Yine 01.10.2011 tarihinde yürürlüğe giren 6100 Sayılı Yasanın 297. maddesinde de, verilecek hükümde tarafların iddia ve savunmalarının özetinin, anlaştıkları ve anlaşamadıkları hususların, çekişmeli vakıalar hakkında toplanan delillerin, delillerin tartışılması ve değerlendirilmesinin, sabit görülen vakıalarla bunlardan çıkarılan sonuç ve hukuki sebeplerin yer alması gerektiği açıkça vurgulanmıştır. Kararın gerekçesinde maddi olay saptanmalı, hukuki niteliği ve uygulanacak hukuki kurallar belirlenmeli, bu konuda gerekli inceleme ve delillerden söz edilmeli, hukuk kuralları somut olaya uygulanmalı ve sonunda hüküm kurulmalıdır.
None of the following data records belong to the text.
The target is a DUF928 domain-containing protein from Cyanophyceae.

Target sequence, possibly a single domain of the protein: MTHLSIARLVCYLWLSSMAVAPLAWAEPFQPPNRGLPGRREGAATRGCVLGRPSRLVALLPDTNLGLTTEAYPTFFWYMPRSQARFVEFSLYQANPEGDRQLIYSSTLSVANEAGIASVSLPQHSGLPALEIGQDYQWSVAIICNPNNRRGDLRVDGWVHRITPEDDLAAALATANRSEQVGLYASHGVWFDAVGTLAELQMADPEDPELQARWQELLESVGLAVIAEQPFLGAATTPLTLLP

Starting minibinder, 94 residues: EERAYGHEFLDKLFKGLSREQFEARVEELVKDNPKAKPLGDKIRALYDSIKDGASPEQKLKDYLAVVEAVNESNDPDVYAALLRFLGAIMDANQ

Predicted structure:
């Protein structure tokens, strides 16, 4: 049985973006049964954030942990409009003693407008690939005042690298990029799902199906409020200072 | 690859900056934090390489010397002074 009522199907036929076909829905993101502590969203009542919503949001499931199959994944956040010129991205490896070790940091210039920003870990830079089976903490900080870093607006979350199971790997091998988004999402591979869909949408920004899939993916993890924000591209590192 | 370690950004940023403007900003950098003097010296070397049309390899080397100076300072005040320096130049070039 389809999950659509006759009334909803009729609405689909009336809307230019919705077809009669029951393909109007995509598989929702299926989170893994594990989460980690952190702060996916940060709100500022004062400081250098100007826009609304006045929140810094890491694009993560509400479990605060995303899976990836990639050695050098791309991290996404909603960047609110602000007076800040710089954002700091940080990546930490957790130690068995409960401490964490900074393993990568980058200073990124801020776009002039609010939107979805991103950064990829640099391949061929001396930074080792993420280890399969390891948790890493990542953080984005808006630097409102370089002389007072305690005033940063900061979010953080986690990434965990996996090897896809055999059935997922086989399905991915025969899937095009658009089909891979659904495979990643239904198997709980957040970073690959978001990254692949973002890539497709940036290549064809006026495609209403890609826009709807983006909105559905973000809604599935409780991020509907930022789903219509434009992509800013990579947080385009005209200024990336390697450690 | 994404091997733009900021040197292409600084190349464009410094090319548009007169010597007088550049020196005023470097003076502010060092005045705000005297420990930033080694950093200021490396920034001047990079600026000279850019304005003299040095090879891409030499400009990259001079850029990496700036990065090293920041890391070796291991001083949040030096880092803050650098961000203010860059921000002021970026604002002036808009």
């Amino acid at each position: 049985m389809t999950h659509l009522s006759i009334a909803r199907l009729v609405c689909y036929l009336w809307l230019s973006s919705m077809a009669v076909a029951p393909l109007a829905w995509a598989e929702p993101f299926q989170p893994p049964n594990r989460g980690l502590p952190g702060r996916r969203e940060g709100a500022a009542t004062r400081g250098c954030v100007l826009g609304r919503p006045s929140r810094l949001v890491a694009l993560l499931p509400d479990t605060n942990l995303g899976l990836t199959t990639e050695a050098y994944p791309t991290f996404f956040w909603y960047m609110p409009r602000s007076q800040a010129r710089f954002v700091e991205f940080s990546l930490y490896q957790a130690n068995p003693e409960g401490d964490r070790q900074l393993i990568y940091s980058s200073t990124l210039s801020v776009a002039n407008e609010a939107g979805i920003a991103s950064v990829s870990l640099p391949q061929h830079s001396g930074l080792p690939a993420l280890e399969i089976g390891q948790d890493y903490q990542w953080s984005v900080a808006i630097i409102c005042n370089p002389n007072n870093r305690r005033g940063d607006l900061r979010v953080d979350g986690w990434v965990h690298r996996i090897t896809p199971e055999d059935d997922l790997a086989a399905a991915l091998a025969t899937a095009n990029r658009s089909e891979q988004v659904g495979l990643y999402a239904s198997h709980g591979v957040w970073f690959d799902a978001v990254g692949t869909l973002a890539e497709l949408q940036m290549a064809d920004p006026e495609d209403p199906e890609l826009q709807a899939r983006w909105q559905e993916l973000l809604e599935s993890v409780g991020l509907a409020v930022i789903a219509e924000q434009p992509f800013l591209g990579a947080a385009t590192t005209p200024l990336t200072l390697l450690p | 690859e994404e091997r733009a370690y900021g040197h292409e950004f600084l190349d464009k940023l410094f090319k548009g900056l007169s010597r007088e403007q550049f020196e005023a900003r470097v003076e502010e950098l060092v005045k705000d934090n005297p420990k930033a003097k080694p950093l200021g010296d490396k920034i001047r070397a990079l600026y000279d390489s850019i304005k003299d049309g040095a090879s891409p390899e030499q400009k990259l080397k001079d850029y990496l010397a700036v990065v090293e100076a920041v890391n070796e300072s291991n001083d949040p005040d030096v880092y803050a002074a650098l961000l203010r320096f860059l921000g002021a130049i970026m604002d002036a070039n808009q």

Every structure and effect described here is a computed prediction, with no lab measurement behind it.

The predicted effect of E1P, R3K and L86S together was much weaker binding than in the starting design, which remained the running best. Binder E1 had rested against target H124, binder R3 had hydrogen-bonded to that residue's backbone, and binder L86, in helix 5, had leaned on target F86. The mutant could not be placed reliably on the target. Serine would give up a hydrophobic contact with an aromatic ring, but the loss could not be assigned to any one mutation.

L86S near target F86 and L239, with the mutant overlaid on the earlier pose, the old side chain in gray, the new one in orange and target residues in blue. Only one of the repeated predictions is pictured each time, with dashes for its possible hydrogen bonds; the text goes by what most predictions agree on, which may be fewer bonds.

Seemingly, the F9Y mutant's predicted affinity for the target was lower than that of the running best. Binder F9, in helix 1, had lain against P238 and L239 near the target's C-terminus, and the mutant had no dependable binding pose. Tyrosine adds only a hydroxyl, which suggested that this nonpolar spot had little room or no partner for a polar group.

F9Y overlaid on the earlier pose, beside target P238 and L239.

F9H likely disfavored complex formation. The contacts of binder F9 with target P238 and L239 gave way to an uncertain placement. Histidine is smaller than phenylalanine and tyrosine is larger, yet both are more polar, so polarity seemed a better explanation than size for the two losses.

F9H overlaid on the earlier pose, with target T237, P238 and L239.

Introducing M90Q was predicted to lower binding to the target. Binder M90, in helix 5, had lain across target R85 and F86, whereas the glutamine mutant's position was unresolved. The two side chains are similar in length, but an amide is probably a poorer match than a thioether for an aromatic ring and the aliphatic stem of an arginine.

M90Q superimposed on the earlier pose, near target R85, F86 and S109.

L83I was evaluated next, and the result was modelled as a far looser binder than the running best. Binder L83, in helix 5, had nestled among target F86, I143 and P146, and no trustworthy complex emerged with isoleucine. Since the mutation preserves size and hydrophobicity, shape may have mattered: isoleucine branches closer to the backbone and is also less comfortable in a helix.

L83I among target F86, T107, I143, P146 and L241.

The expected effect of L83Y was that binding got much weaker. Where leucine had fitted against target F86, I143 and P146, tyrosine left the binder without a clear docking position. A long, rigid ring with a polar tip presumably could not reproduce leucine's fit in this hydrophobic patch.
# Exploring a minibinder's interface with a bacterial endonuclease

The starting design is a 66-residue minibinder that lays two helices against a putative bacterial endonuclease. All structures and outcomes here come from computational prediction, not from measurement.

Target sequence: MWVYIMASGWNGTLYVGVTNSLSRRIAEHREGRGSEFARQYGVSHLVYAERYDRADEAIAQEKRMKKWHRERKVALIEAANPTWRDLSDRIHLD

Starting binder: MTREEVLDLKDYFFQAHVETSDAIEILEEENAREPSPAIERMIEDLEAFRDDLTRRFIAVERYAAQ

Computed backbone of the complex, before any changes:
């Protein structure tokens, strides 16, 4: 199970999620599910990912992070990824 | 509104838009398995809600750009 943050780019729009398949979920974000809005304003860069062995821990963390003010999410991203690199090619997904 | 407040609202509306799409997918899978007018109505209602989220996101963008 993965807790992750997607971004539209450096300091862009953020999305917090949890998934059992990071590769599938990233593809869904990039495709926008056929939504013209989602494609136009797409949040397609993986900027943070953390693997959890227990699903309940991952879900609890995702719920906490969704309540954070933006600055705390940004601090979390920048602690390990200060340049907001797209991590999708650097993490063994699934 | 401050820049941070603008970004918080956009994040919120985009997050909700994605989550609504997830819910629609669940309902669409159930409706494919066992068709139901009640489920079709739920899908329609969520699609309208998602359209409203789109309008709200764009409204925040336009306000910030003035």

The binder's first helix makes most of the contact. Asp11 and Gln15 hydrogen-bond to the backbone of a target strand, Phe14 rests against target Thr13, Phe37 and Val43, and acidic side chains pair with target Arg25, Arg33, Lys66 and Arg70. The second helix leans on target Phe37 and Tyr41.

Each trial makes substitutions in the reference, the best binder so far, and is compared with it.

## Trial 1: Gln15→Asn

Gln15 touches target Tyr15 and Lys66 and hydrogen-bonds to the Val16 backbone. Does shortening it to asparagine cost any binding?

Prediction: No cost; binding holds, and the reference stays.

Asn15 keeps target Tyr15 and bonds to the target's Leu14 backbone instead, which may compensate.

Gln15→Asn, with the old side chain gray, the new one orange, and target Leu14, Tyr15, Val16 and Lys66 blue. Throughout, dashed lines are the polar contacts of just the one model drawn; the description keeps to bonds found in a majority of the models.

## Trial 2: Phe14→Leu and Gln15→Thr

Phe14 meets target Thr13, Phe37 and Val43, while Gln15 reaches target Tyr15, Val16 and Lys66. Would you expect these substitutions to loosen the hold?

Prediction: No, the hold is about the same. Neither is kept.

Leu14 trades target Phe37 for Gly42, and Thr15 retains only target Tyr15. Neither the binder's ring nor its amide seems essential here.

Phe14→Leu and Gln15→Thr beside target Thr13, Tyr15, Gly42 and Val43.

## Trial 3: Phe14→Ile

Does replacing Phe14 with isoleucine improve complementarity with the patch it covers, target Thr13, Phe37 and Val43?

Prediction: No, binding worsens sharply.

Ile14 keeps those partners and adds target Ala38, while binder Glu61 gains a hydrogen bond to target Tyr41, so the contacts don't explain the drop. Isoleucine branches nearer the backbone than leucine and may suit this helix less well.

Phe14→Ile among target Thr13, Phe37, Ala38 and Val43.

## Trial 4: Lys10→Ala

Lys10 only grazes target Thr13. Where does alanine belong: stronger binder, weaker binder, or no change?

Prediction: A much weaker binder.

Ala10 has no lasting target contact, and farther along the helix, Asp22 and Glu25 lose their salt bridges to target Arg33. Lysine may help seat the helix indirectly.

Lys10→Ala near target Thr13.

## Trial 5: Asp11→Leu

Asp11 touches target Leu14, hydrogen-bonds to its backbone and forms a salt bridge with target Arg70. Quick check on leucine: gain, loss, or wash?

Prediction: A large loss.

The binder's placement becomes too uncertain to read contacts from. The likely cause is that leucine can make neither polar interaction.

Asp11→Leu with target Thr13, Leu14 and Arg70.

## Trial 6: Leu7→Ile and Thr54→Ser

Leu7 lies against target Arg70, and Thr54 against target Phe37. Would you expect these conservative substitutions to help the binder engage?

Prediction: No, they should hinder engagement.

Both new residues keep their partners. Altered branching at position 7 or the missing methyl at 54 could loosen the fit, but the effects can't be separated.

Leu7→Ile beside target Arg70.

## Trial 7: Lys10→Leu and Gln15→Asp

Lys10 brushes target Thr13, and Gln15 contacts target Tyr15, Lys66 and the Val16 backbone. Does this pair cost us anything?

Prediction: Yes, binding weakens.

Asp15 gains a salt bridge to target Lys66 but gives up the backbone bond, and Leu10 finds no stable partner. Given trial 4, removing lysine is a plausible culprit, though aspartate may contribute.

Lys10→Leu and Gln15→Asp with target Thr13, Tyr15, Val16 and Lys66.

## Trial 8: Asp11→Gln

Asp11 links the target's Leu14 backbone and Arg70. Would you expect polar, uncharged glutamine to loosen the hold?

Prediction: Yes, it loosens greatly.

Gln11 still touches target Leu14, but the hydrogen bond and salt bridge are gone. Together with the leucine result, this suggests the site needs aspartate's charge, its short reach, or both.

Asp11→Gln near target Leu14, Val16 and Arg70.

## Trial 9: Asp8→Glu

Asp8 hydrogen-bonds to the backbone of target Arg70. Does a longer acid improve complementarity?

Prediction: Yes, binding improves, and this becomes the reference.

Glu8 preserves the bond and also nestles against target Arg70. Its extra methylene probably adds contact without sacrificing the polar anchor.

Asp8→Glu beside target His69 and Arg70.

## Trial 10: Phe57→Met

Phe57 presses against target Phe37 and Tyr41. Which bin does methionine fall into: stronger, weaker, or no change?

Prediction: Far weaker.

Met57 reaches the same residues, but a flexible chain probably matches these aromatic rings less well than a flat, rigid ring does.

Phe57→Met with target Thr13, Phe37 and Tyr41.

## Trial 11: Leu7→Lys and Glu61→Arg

Maddi olgularla hüküm fıkrası arasındaki hukuki bağlantı da ancak bu şekilde kurulabilecek, ayrıca yasal unsurları taşıyan bu gerekçe sayesinde, kararların doğruluğunun denetlenebilmesi mümkün olacaktır.
Somut uyuşmazlıkta, Mahkemece gerekçeli kararda 04.11.2014 tarihli ek bilirkişi raporundaki tespit ve değerlendirmelerin oluşa uygun bulunduğu ve hükme esas alındığı belirtilmiş, ancak fazla mesai ücreti yönünden 03.07.2014 tarihli kök bilirkişi raporuna göre hüküm kurulmuş olup, bu durumda gerekçe/hüküm çelişkisi yaratılmıştır.
Sonuç olarak, HMK’nın 298/2. maddesine aykırı şekilde gerekçe/hüküm çelişkisi içeren kararın bozulması gerekmiştir.
F) Sonuç:
Temyiz olunan kararın, yukarıda yazılı sebepten dolayı BOZULMASINA, bozma nedenlerine göre sair temyiz itirazlarının bu aşamada incelenmesine yer olmadığına, peşin alınan temyiz harcının istek halinde ilgiliye iadesine, 16.06.2016 tarihinde oybirliğiyle karar verildi.